Thursday, April 28, 2011

France discrimination favors Jews


The French public starts to feel betrayed by the government as its debate on laïcité turns out to be focused on Islam and that it is the Muslim community Paris cannot stand.


One of the 16 points in the proposed secularism package by the ruling Union for a Political Movement (UMP) is that no religious community has the right to request a privilege.

UMP Secretary General Jean-François Copé noted that asking for cancellation of exams by educational institutions on the occasion of certain religious holidays as a case in point.

However, it soon came into light that some engineering schools have been pressured by the Elysée to postpone exams coinciding with the Jewish holiday of Passover so that Jewish students could freely participate in the tests.

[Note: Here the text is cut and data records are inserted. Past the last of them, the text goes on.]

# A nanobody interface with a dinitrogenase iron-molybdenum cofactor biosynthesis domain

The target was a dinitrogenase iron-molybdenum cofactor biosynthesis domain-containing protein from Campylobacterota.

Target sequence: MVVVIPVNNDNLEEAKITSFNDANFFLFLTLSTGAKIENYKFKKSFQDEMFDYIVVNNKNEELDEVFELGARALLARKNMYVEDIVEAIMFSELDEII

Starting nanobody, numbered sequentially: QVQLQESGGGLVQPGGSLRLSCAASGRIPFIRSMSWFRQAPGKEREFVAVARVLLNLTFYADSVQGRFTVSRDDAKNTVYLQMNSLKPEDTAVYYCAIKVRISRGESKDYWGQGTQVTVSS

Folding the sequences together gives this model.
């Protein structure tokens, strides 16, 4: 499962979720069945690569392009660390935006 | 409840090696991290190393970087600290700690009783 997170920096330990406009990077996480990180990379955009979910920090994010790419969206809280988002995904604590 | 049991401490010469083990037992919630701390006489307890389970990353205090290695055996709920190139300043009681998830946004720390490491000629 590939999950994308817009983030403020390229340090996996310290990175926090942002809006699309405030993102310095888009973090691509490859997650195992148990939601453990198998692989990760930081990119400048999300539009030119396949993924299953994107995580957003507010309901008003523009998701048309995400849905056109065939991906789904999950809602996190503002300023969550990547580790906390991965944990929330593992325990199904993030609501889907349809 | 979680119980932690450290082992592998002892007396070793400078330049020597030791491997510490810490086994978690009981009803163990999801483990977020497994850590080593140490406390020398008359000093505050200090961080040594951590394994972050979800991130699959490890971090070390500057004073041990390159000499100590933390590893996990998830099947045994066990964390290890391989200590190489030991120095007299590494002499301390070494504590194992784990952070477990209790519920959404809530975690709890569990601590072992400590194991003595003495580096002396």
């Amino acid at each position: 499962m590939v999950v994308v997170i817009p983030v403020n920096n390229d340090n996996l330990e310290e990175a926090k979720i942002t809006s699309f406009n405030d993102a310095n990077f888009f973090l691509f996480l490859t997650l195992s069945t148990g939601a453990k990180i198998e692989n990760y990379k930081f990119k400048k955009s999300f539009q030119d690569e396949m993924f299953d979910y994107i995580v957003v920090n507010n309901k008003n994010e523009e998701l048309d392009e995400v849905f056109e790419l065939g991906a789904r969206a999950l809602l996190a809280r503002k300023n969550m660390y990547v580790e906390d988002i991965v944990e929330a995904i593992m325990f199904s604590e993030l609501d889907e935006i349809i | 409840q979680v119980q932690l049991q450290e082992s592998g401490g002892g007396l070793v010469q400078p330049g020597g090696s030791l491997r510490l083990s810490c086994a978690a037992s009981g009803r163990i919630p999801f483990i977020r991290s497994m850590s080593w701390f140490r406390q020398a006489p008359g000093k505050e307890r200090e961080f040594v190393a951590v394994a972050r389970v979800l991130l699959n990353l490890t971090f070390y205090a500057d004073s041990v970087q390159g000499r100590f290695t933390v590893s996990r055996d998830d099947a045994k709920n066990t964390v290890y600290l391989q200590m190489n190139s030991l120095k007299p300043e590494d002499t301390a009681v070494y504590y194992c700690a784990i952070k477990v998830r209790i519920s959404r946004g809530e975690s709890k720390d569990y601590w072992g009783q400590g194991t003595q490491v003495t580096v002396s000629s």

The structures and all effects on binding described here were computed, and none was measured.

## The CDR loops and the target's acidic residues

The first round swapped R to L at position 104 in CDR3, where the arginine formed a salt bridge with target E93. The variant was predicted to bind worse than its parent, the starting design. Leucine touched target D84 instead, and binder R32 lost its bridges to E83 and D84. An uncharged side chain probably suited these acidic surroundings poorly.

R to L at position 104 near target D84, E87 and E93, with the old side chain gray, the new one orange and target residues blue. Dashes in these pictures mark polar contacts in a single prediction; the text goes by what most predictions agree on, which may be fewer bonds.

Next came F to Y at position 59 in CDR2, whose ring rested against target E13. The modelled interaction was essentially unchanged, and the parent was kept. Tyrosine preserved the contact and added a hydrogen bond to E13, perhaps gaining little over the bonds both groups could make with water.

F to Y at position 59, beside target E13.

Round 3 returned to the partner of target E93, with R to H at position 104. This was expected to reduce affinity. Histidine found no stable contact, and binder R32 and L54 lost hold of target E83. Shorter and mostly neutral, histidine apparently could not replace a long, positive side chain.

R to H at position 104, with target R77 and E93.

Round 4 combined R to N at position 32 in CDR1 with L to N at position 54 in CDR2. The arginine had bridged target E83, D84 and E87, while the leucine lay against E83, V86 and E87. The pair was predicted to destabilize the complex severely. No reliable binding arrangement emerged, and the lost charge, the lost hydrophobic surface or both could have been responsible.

A senior official in the French Education Ministry leaked the news to a number of websites and the magazine Le Point commissioned its reporters to pursue the case.

The schools, however, declined to comment on the issue, but two school officials acknowledged that they have been under pressure to adjourn the exams but they did not give in to Elysée.

The French government soon denied the allegations but failed to forestall the reflections in the media.

Eventually, the Chief Jewish Chaplain for the French Army, Major General Rabbi Haim Corsia admitted to his efforts to use his position to serve religious purposes.

He said that he asked President Nicolas Sarkozy to order the delay of the Passover exams and that Sarkozy issued a decree in this regard.

The French Jewish Council later said the move was not in contradiction with the concept of laïcité.

But the usually Islamophobic secular sites, normally replete with materials against the faith of Islam and its spread across France, published articles criticizing Sarkozy's move as a threat to secularism in the country. But the articles were removed after a day.

The attempt also sparked an outrage among the country's Muslim population who condemned Sarkozy's hypocrisy.

Now it appears that the entire secularism debate in France, claimed to cover all religious groups, was merely aimed at covering the discriminatory approach adopted by Paris against Muslims in the country and a gateway from religious discrimination charges.

The recent revelations is widely viewed as a scandal that lays bare the French government's double standards in its dealing with religious issues as well as the influence of Jewish lobbies in the country.